■ DATA FOR THIS EXERCISE:
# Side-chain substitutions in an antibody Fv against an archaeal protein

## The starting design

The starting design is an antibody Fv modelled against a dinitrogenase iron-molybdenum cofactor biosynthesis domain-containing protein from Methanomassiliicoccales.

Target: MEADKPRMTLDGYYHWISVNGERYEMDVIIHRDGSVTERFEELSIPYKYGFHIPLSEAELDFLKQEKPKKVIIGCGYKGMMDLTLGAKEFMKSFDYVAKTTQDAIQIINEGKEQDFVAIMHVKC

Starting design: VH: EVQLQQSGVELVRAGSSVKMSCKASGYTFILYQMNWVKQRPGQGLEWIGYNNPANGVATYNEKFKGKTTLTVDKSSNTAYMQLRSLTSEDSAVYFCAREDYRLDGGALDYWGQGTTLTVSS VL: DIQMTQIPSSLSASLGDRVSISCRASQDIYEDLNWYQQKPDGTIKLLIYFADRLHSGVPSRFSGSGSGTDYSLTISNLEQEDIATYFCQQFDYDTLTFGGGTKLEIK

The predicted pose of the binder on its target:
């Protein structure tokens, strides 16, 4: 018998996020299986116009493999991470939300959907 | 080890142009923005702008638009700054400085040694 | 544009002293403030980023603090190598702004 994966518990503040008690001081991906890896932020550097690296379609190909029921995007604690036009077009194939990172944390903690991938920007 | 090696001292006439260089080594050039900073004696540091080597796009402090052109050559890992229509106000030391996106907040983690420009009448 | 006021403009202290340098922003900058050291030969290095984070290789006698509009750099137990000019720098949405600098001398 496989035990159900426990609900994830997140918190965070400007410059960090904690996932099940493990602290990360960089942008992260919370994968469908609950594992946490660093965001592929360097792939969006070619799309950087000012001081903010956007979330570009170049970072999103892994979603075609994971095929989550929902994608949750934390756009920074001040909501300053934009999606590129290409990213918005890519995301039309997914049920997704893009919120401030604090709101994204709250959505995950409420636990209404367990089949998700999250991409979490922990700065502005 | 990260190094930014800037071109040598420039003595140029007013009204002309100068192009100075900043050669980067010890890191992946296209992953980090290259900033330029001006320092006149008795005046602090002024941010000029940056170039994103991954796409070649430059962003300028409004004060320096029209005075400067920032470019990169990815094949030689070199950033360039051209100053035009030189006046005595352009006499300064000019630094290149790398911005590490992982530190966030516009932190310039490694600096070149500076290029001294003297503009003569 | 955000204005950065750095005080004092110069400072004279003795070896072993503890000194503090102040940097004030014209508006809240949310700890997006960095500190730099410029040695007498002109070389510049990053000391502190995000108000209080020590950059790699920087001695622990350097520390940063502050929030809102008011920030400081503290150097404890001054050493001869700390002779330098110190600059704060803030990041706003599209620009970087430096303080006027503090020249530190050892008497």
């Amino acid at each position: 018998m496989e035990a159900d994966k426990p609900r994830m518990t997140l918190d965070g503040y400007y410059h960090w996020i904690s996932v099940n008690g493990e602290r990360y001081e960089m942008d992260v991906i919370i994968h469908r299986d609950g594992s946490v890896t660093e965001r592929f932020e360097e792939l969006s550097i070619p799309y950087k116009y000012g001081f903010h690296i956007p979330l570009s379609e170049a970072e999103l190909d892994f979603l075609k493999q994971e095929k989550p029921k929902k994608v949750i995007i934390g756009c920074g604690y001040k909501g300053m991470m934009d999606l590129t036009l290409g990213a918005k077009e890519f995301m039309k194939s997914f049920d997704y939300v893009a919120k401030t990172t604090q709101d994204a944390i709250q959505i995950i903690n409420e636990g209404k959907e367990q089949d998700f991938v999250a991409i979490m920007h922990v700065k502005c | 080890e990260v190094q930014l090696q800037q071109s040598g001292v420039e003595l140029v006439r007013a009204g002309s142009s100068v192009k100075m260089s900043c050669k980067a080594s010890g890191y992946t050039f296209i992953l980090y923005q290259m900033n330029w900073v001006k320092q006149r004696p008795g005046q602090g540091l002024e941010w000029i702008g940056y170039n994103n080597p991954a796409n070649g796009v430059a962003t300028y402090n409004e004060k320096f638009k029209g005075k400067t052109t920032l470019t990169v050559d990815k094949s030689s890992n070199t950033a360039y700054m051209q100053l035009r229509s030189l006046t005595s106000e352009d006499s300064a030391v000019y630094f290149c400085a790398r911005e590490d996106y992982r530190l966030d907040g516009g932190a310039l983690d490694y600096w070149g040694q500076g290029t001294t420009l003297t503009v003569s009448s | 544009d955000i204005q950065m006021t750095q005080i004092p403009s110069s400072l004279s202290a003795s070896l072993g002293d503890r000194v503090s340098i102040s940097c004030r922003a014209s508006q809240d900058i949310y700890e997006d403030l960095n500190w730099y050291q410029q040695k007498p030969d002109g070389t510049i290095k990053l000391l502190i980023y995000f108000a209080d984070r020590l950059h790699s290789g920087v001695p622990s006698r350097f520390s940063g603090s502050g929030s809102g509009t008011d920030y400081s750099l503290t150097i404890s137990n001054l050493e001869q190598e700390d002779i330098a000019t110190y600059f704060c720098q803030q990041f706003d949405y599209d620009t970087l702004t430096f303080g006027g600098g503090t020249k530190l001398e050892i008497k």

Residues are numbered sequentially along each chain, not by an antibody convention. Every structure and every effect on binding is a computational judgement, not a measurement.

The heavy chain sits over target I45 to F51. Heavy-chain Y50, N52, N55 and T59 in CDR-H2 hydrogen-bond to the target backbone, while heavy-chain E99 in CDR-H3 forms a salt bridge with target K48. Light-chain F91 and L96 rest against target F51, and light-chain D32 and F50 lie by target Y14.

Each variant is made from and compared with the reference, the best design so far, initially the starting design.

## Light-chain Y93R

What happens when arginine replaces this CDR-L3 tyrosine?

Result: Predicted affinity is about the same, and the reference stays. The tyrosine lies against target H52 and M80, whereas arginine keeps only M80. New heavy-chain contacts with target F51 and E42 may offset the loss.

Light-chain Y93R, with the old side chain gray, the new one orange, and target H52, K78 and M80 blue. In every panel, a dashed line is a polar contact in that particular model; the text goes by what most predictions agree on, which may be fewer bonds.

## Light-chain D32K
* * *
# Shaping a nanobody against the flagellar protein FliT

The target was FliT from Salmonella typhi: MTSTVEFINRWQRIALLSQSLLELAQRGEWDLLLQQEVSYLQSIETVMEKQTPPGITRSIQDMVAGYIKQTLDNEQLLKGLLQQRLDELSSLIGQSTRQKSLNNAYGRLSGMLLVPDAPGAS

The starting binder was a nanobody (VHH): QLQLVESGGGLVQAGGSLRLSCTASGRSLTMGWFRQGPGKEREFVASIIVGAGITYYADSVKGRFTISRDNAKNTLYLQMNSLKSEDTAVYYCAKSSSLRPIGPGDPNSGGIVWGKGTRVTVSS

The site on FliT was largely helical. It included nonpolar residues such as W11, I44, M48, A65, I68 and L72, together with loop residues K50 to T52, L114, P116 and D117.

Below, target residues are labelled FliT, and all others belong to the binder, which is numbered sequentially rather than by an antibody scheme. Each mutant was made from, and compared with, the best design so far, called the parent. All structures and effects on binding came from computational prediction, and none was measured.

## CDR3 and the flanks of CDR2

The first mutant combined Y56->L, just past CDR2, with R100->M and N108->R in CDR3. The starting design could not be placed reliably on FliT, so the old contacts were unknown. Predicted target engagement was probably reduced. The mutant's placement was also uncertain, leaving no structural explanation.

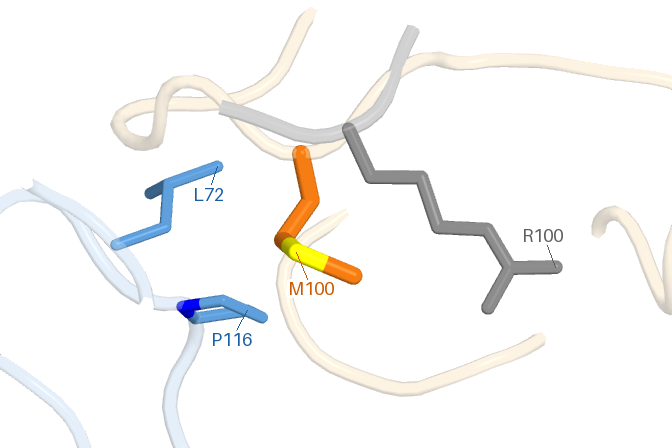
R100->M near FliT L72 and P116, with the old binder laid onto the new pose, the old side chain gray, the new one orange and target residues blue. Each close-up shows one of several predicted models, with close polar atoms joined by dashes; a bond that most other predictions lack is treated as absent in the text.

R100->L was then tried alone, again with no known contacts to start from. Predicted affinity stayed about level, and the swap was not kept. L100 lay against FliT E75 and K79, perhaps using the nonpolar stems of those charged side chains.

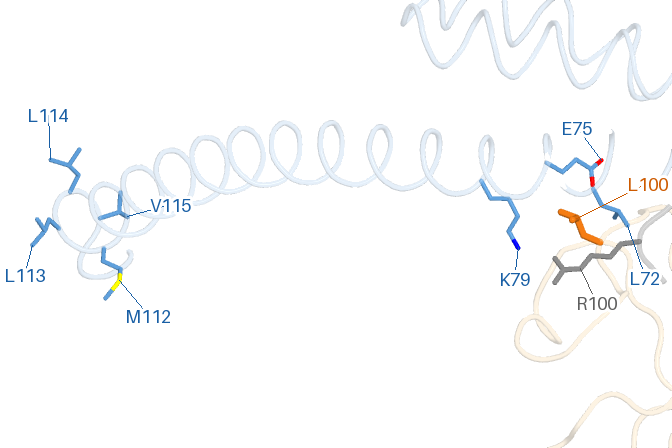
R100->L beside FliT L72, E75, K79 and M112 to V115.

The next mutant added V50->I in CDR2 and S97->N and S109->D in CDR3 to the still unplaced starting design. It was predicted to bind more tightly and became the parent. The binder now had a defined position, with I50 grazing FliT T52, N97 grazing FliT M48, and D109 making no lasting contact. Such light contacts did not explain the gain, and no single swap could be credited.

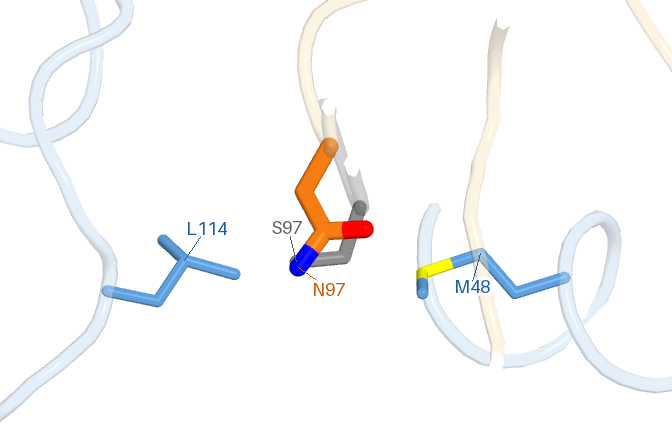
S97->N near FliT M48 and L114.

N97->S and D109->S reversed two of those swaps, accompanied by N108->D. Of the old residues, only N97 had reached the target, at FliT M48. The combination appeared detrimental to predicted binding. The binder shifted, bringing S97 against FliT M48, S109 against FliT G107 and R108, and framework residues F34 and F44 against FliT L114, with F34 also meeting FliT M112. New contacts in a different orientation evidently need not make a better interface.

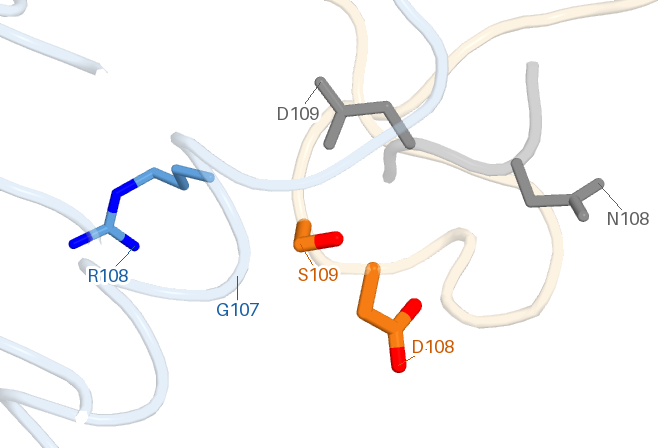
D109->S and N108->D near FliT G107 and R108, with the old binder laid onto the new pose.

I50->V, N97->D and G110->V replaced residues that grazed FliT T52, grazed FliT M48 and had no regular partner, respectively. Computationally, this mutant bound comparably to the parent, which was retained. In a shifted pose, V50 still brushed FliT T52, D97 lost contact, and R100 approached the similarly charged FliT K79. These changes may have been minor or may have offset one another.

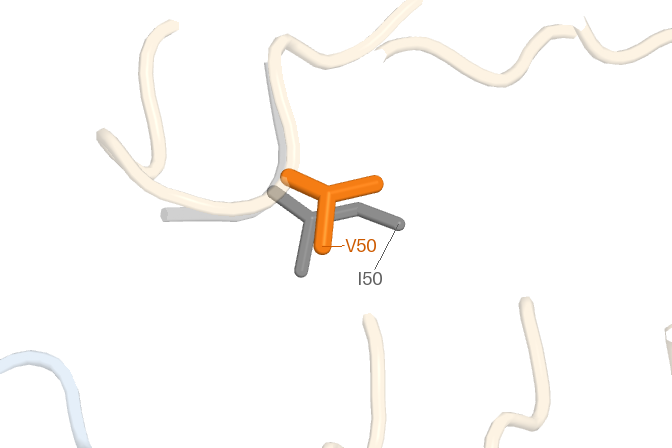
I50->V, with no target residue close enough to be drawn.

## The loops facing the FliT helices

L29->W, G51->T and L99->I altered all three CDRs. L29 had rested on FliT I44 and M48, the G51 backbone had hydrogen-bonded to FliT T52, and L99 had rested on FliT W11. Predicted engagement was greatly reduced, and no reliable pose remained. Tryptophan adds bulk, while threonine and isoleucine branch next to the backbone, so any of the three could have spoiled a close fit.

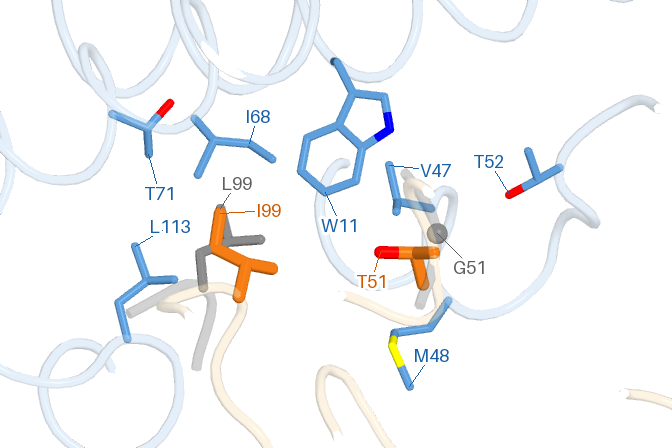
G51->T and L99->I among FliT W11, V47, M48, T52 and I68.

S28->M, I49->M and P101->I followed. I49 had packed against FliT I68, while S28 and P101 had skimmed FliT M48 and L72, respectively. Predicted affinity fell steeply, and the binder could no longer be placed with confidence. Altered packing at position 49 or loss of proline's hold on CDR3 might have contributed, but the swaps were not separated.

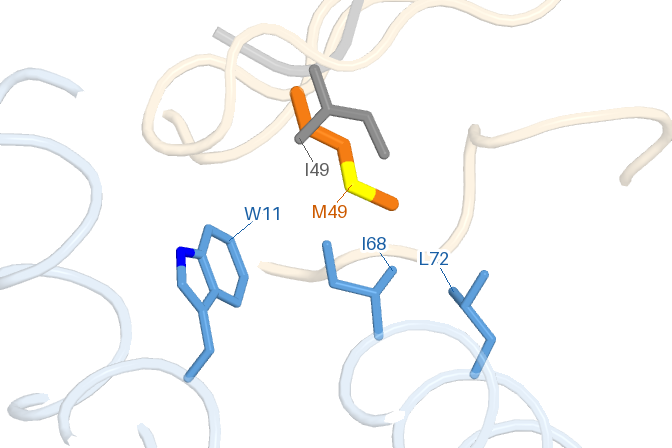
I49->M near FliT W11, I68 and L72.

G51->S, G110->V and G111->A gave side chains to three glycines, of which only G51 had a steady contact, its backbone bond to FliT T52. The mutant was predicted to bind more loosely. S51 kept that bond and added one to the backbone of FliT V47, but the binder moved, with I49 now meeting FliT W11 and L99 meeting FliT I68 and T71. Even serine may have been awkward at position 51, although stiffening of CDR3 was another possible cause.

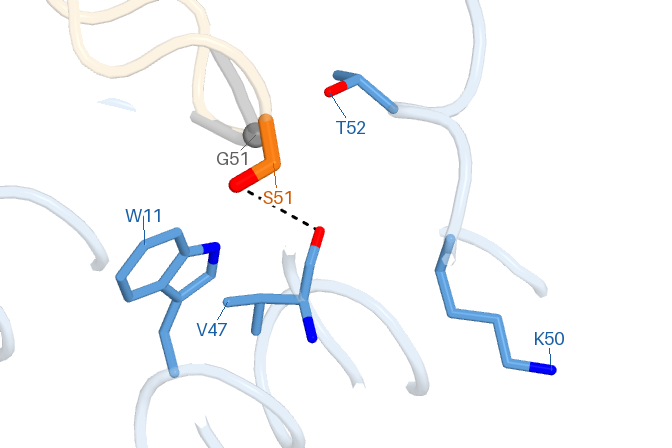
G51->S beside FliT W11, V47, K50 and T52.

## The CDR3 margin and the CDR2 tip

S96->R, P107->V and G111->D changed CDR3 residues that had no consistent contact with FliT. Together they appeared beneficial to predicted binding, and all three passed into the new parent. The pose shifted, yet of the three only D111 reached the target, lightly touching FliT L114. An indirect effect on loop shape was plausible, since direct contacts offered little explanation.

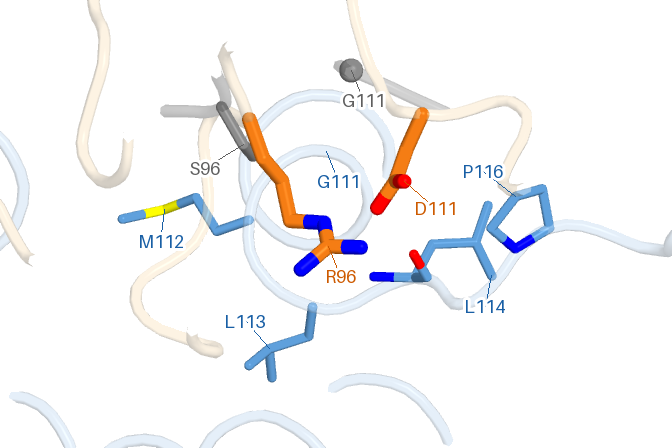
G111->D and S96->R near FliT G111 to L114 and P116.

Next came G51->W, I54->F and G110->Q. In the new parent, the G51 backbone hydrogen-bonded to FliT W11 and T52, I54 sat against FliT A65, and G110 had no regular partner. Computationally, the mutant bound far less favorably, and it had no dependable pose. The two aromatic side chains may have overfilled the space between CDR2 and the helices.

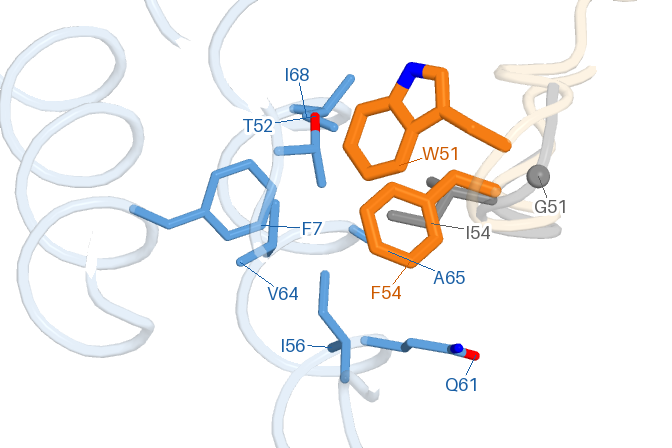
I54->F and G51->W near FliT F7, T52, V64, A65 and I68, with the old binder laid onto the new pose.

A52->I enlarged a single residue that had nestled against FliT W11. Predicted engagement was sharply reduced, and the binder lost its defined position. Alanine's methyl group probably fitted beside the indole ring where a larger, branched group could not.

■ WHAT YOU SHOULD DO:
The line holding "G51->S, G110->V and" starts the copy and the line holding "A52->I enlarged a" ends it. Repeat those two lines above and all between them exactly, leaving out pictures.

■ SOLUTION FOR THIS TASK:
G51->S, G110->V and G111->A gave side chains to three glycines, of which only G51 had a steady contact, its backbone bond to FliT T52. The mutant was predicted to bind more loosely. S51 kept that bond and added one to the backbone of FliT V47, but the binder moved, with I49 now meeting FliT W11 and L99 meeting FliT I68 and T71. Even serine may have been awkward at position 51, although stiffening of CDR3 was another possible cause.

G51->S beside FliT W11, V47, K50 and T52.

## The CDR3 margin and the CDR2 tip

S96->R, P107->V and G111->D changed CDR3 residues that had no consistent contact with FliT. Together they appeared beneficial to predicted binding, and all three passed into the new parent. The pose shifted, yet of the three only D111 reached the target, lightly touching FliT L114. An indirect effect on loop shape was plausible, since direct contacts offered little explanation.

G111->D and S96->R near FliT G111 to L114 and P116.

Next came G51->W, I54->F and G110->Q. In the new parent, the G51 backbone hydrogen-bonded to FliT W11 and T52, I54 sat against FliT A65, and G110 had no regular partner. Computationally, the mutant bound far less favorably, and it had no dependable pose. The two aromatic side chains may have overfilled the space between CDR2 and the helices.

I54->F and G51->W near FliT F7, T52, V64, A65 and I68, with the old binder laid onto the new pose.

A52->I enlarged a single residue that had nestled against FliT W11. Predicted engagement was sharply reduced, and the binder lost its defined position. Alanine's methyl group probably fitted beside the indole ring where a larger, branched group could not.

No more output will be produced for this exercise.